== Input data

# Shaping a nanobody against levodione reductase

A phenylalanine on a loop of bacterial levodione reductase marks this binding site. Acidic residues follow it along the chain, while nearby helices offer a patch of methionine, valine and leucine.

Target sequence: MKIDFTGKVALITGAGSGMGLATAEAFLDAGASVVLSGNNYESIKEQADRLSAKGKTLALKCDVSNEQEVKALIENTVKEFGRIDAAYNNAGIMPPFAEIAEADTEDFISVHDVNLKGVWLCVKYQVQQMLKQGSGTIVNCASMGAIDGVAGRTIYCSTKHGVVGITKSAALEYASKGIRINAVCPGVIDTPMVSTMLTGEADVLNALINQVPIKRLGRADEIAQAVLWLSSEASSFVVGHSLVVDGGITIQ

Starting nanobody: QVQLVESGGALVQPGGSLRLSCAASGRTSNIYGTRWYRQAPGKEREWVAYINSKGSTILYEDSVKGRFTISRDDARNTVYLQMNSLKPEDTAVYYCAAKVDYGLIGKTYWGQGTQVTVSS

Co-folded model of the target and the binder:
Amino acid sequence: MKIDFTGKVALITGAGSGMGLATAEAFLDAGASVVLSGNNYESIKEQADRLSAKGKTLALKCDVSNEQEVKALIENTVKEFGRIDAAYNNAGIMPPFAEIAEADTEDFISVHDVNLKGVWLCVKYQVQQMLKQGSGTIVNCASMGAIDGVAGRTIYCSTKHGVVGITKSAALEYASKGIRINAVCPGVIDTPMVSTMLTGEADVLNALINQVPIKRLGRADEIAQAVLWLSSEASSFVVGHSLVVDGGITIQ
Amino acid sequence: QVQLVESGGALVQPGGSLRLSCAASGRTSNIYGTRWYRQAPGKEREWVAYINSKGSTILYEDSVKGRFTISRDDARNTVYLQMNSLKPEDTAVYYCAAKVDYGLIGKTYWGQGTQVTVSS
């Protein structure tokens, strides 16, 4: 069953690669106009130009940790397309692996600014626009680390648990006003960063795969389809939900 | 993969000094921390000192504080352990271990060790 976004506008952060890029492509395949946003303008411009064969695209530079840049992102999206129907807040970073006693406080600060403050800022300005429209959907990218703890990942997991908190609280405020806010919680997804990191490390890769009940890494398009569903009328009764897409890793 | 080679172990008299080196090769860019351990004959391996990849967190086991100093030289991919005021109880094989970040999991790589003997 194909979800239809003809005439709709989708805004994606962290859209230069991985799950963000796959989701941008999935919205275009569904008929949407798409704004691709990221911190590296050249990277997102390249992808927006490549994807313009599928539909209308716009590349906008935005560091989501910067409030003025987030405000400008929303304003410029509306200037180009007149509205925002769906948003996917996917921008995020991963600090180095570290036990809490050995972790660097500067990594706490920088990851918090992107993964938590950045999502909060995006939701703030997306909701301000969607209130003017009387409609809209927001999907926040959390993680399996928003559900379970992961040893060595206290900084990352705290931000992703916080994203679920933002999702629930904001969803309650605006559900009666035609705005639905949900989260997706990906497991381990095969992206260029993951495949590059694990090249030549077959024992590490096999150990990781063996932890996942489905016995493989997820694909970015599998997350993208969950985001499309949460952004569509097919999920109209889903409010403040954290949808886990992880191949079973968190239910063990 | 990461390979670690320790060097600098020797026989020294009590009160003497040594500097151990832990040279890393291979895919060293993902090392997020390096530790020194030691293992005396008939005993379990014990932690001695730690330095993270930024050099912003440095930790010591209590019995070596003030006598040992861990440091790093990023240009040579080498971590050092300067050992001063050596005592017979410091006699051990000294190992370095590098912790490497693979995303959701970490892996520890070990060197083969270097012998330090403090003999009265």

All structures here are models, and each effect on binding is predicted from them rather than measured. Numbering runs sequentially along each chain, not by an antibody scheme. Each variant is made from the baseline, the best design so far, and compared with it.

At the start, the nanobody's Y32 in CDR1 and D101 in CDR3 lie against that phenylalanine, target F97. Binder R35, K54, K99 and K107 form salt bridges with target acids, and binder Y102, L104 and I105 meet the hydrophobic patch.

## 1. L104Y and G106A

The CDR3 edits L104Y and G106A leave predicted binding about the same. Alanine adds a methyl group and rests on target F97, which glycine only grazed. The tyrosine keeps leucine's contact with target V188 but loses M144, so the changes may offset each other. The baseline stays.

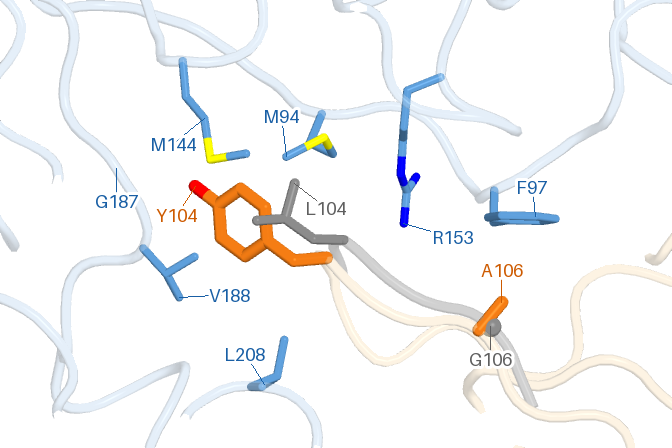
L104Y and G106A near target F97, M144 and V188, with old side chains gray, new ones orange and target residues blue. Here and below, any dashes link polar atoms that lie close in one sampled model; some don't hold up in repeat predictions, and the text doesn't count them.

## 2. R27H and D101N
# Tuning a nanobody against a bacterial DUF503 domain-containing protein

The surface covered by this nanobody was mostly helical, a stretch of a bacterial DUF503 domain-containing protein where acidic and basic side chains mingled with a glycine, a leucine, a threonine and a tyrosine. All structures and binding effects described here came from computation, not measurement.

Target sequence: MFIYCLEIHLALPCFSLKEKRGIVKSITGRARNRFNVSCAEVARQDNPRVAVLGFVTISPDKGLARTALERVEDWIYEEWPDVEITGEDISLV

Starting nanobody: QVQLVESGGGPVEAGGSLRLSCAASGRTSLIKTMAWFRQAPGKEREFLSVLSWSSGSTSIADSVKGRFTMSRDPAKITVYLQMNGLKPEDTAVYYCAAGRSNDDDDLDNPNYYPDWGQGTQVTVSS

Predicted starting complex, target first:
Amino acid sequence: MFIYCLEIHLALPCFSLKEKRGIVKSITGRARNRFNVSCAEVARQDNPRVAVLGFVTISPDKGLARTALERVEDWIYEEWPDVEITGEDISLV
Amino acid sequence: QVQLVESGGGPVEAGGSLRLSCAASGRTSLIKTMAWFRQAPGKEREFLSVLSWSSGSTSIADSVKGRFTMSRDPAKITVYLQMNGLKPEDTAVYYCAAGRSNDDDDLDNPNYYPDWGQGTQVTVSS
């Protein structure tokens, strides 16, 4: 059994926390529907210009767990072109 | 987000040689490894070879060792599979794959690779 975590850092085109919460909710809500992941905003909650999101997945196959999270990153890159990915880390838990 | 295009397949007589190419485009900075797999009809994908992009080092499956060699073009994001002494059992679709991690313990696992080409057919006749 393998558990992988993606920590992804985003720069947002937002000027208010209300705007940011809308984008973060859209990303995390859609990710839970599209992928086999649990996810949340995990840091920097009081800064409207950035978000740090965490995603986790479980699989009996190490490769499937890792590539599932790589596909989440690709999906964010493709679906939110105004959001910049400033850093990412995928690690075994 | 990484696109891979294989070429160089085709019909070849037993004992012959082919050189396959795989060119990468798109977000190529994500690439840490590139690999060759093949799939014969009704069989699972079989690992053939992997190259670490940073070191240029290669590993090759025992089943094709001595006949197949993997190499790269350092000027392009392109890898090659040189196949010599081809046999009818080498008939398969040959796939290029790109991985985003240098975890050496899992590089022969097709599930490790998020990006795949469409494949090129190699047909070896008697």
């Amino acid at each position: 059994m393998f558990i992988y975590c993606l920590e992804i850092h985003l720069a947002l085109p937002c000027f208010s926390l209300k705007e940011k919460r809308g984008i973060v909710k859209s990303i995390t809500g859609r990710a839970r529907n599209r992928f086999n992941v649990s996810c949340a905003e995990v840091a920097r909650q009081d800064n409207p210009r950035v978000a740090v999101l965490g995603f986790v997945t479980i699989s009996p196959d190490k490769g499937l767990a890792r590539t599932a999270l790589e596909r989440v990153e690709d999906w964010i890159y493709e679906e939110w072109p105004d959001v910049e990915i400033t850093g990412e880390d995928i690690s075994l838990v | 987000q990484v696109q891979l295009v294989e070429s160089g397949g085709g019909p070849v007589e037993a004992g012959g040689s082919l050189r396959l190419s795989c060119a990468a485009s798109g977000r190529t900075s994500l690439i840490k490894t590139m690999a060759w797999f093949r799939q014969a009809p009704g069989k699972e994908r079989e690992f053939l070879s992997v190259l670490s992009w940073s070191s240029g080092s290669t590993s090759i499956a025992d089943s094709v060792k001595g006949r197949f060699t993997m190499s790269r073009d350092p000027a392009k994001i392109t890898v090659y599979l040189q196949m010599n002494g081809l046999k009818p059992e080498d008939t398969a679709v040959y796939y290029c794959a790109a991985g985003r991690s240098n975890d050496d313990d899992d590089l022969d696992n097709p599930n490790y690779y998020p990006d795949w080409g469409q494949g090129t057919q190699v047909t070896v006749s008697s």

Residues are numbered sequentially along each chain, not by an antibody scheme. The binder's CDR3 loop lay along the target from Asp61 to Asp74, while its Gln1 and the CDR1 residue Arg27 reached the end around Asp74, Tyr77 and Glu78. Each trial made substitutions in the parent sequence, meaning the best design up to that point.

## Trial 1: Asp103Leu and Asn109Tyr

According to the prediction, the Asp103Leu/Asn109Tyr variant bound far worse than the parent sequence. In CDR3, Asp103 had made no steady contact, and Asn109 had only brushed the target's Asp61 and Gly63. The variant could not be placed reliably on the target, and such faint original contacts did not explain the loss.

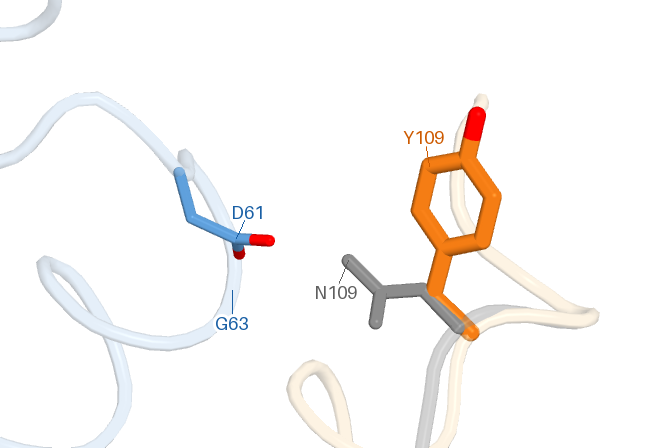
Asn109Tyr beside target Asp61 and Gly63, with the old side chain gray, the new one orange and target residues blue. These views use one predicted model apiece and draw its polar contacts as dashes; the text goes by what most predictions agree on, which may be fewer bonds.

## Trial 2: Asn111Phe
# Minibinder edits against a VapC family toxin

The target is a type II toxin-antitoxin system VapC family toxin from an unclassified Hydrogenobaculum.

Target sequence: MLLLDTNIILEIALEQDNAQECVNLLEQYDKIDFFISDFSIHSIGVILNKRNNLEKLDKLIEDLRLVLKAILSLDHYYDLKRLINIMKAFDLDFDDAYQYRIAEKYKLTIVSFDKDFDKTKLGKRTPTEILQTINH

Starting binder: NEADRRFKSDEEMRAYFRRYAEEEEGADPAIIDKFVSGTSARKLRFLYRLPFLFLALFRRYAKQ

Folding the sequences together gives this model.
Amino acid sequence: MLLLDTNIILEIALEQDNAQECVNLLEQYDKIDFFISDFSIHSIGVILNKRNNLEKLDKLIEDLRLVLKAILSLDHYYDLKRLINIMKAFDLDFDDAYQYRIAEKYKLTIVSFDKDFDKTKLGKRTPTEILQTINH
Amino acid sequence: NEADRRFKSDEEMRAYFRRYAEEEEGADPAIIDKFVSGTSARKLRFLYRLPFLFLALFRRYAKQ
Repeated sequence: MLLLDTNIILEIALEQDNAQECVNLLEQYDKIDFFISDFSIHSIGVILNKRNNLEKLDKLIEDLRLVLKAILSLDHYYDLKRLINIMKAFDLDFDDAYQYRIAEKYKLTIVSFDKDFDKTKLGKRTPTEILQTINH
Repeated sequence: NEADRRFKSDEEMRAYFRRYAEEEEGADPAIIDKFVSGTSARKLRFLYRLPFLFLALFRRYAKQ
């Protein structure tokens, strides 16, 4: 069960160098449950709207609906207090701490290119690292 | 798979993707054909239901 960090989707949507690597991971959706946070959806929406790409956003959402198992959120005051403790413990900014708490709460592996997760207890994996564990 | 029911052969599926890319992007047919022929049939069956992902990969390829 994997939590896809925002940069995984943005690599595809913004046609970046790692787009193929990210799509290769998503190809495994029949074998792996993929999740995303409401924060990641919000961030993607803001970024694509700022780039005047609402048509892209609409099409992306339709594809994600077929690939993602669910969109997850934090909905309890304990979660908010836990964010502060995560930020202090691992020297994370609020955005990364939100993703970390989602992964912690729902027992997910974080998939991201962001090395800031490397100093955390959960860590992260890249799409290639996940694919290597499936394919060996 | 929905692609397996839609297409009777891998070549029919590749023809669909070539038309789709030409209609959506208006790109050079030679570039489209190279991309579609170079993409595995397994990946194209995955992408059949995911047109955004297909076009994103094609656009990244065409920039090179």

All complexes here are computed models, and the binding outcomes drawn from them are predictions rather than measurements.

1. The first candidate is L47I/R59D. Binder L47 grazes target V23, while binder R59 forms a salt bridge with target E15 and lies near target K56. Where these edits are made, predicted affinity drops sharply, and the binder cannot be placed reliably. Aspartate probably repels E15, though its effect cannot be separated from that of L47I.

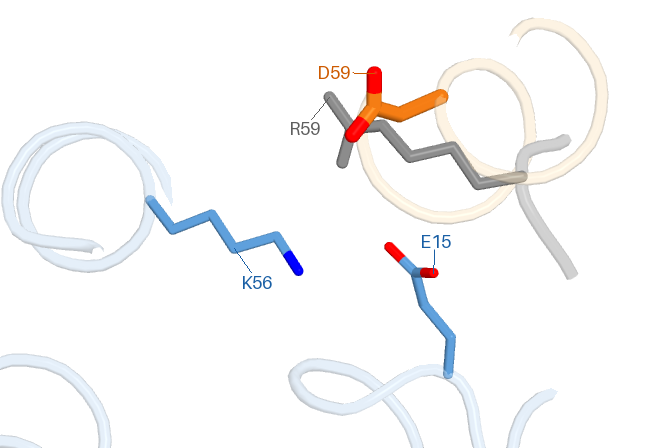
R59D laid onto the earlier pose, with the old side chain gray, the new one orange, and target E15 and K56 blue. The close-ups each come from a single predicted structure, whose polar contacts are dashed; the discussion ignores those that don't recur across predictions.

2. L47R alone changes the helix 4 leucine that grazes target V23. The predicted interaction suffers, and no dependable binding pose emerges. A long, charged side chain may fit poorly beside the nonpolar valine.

====

About this task: Answer with a number only: how many lines above include the word "text"?

Task response: 2